START Data for the task

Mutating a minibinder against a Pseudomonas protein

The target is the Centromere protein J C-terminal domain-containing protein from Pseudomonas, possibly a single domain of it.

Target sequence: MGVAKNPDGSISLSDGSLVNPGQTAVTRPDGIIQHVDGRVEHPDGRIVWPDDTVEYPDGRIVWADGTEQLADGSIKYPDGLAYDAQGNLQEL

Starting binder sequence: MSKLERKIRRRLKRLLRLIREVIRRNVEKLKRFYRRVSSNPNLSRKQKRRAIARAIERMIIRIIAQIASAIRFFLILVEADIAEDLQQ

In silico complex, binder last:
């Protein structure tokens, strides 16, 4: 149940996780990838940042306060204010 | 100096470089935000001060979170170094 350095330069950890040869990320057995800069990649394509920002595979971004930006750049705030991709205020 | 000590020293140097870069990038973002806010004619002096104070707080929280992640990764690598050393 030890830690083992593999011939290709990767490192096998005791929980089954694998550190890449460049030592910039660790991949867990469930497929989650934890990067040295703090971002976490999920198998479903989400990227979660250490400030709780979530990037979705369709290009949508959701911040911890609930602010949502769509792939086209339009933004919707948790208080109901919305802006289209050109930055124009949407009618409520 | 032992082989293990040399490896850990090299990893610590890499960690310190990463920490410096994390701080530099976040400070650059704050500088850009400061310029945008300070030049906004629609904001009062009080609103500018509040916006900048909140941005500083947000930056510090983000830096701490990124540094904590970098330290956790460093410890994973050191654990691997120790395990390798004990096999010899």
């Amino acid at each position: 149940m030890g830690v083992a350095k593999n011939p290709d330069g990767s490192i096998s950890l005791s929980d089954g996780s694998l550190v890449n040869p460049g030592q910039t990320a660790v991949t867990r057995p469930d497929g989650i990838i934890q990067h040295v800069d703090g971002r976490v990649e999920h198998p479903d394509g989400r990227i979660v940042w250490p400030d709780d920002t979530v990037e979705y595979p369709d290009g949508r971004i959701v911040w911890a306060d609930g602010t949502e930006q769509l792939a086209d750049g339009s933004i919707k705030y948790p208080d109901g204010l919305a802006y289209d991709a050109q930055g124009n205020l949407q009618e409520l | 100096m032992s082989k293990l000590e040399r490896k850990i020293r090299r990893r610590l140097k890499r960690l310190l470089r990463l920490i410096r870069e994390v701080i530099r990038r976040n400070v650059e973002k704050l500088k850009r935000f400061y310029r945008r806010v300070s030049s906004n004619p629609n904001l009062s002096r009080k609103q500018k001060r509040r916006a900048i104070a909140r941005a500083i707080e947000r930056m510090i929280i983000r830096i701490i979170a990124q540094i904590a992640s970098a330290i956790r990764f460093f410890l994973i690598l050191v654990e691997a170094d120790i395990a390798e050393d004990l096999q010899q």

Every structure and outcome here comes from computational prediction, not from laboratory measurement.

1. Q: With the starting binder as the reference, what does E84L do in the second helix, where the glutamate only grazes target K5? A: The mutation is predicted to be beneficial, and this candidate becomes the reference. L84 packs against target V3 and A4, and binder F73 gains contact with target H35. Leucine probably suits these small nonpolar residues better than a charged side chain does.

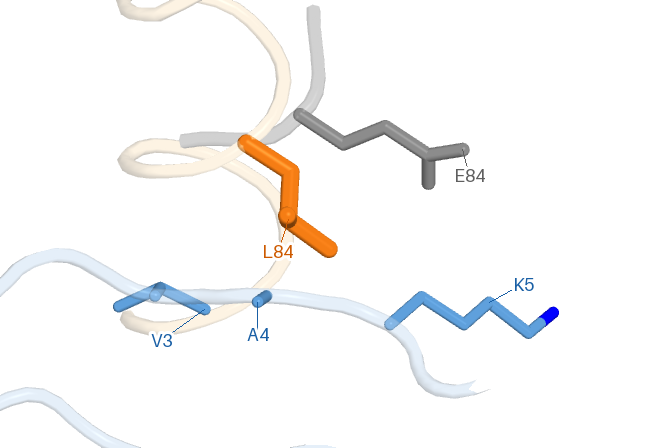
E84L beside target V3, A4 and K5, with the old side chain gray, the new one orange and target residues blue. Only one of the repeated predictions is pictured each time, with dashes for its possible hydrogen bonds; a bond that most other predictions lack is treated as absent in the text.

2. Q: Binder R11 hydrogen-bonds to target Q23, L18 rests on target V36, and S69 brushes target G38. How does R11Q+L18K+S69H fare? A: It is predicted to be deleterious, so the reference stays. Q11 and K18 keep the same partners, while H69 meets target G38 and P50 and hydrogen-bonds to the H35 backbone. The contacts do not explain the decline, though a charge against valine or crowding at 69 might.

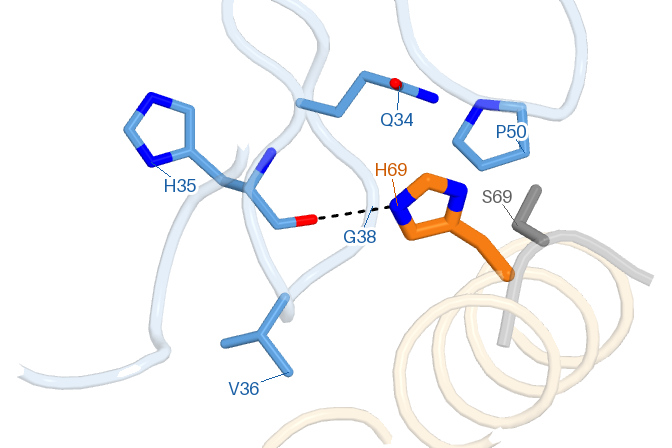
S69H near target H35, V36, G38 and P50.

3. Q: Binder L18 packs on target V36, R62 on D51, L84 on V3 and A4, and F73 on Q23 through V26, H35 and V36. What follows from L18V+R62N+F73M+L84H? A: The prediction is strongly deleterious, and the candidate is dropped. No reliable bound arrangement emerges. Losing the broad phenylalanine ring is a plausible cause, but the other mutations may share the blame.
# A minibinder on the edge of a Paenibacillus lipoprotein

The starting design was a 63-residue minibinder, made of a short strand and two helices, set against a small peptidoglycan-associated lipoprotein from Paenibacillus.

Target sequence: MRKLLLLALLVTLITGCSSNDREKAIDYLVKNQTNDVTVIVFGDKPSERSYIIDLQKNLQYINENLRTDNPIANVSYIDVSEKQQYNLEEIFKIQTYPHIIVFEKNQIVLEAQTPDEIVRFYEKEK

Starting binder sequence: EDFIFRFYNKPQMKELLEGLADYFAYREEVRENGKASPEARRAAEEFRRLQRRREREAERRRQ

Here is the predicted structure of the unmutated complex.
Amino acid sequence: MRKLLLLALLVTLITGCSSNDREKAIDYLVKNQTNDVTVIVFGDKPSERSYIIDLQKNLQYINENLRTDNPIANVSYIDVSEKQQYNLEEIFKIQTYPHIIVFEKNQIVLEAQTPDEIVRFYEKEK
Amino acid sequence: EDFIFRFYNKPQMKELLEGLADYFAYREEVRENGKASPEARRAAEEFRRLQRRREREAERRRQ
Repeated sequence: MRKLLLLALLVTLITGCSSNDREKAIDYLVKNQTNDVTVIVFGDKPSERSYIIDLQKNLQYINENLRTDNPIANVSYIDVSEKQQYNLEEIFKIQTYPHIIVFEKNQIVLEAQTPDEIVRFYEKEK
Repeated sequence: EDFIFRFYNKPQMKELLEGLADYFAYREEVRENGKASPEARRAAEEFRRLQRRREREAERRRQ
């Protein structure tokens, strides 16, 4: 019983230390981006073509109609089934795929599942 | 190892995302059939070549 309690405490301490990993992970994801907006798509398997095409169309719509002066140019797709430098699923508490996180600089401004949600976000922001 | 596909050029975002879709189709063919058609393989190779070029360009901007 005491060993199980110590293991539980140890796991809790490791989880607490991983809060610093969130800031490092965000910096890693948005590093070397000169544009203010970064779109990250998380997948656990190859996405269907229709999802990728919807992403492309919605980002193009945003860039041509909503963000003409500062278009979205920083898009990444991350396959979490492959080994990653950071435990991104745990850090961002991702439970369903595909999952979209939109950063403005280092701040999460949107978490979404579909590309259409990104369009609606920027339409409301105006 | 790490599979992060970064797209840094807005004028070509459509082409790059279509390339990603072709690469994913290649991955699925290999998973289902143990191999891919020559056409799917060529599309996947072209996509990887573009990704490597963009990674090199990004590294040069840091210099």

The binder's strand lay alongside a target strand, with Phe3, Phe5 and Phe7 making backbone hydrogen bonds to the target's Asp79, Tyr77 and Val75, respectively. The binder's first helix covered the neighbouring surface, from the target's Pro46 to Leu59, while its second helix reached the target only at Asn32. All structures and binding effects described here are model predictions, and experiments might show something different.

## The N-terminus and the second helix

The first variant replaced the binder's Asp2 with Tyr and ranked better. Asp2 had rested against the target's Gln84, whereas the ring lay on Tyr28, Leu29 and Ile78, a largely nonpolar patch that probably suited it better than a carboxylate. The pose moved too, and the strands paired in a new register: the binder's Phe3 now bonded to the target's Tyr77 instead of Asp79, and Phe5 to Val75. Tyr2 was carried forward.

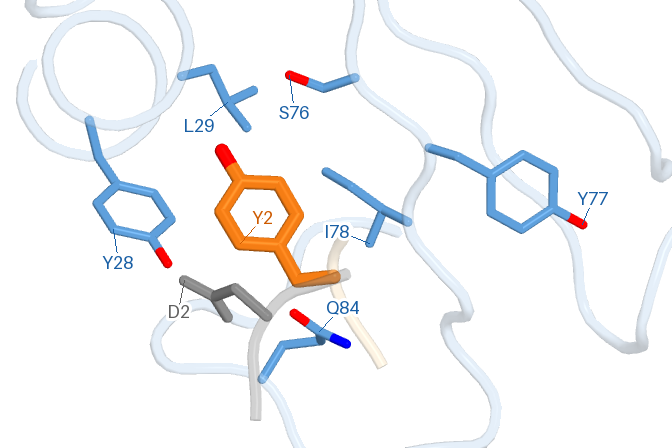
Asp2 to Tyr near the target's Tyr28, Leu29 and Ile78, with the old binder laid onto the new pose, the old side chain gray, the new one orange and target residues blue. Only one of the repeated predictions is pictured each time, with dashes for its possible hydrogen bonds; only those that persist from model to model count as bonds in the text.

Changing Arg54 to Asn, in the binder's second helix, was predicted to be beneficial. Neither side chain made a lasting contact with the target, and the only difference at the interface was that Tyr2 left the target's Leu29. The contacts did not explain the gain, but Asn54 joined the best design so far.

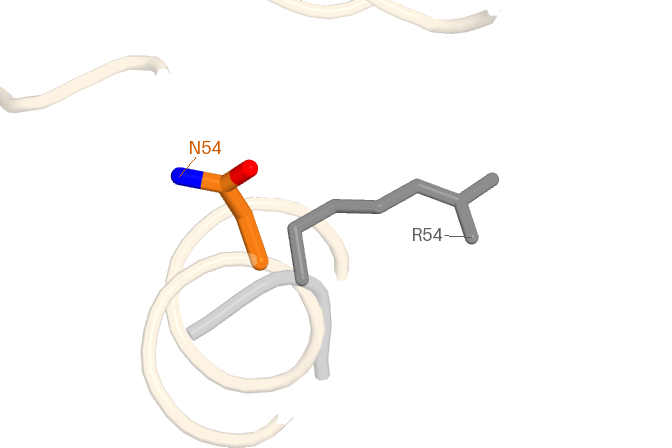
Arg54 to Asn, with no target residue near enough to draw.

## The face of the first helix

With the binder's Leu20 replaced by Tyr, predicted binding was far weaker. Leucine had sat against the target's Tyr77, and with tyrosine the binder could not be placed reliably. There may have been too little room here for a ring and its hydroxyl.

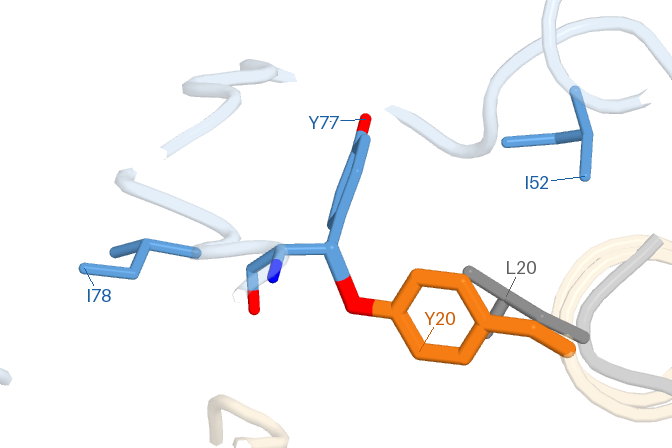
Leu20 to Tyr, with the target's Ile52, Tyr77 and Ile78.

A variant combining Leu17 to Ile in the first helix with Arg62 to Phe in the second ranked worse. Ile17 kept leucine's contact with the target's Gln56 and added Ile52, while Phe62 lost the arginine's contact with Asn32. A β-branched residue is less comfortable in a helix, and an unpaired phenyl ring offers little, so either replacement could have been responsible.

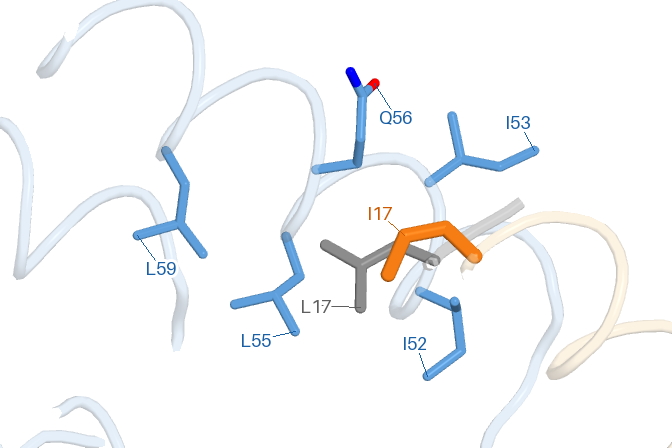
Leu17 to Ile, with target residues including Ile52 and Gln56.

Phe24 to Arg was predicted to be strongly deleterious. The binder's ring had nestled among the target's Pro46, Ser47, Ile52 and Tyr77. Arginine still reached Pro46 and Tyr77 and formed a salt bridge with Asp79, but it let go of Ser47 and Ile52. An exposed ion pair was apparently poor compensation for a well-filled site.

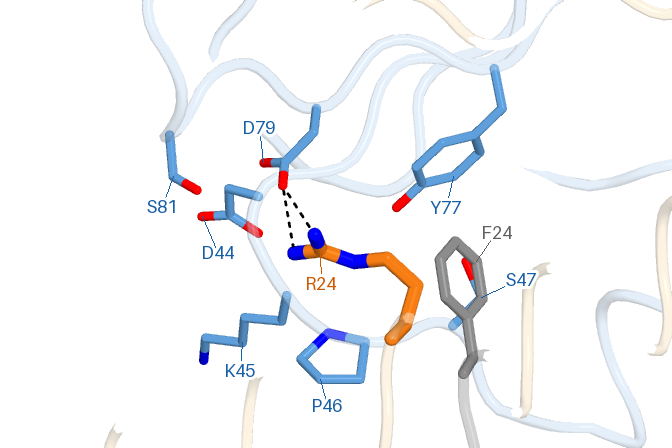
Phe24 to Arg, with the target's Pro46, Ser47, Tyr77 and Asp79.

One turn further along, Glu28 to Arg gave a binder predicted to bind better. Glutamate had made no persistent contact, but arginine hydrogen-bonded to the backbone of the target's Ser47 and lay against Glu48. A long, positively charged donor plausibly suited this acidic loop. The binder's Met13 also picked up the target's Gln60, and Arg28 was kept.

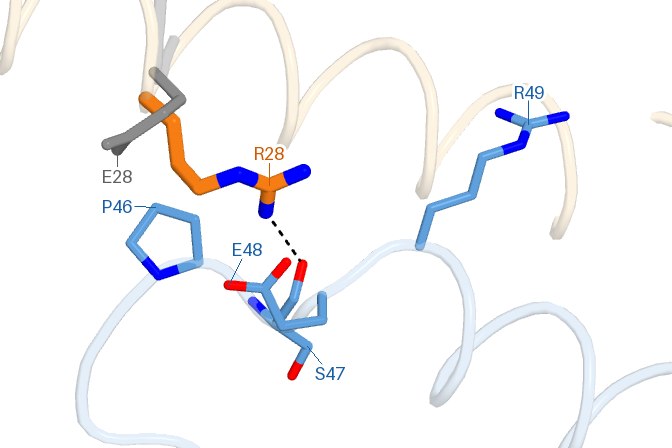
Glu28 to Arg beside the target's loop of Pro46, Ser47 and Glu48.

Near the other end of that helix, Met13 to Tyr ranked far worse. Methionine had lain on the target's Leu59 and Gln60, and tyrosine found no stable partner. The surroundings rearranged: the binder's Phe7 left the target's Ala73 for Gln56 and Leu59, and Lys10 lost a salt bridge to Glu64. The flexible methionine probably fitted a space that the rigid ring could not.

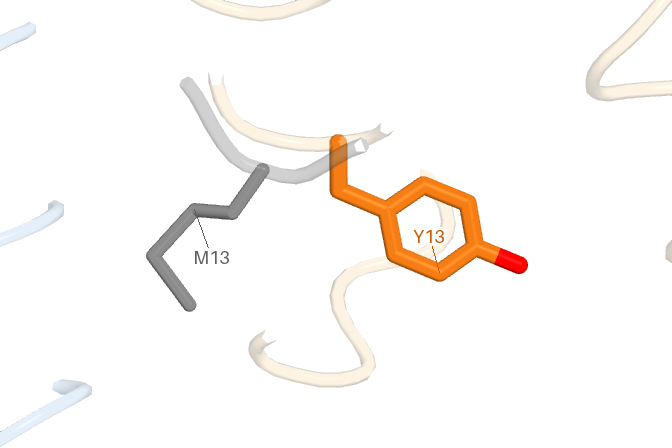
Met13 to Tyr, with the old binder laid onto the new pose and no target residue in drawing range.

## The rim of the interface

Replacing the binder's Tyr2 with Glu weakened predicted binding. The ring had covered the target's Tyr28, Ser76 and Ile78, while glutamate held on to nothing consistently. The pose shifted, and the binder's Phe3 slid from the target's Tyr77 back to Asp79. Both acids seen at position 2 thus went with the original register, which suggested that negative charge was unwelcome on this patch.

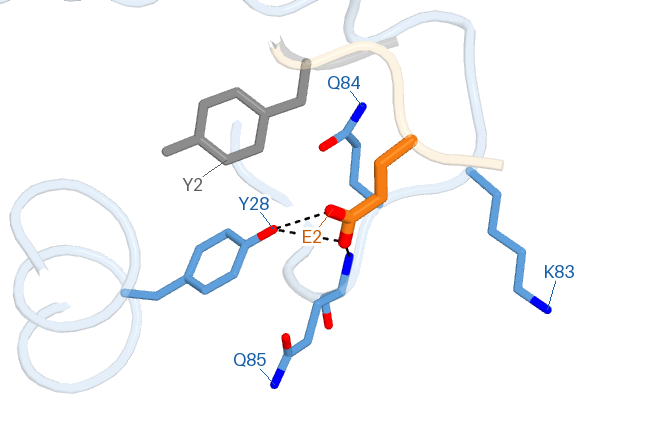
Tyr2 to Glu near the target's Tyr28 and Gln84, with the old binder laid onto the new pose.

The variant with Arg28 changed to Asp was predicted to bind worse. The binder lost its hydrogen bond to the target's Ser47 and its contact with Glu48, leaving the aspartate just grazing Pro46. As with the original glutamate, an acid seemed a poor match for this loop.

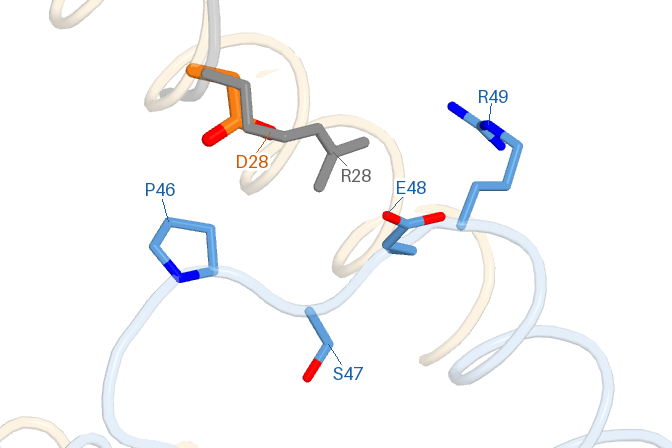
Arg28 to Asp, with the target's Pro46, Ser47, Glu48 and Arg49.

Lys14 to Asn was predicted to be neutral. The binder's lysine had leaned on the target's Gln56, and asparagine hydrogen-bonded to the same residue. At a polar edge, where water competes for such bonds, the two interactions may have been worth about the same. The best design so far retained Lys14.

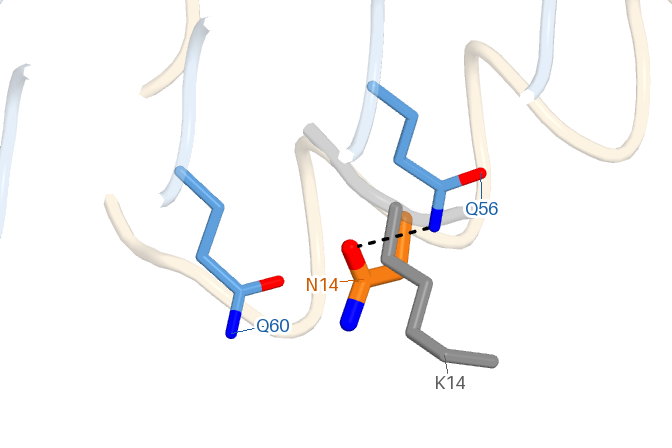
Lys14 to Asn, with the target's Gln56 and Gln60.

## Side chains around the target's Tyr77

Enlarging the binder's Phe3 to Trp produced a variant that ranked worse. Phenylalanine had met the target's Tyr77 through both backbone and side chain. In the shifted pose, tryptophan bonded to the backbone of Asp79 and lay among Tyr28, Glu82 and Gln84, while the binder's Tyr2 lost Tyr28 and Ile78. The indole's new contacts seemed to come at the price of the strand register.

END Data for the task

The task: Only a number is wanted here: how many lines of the records above hold the word "minibinder".

Output of the task: 3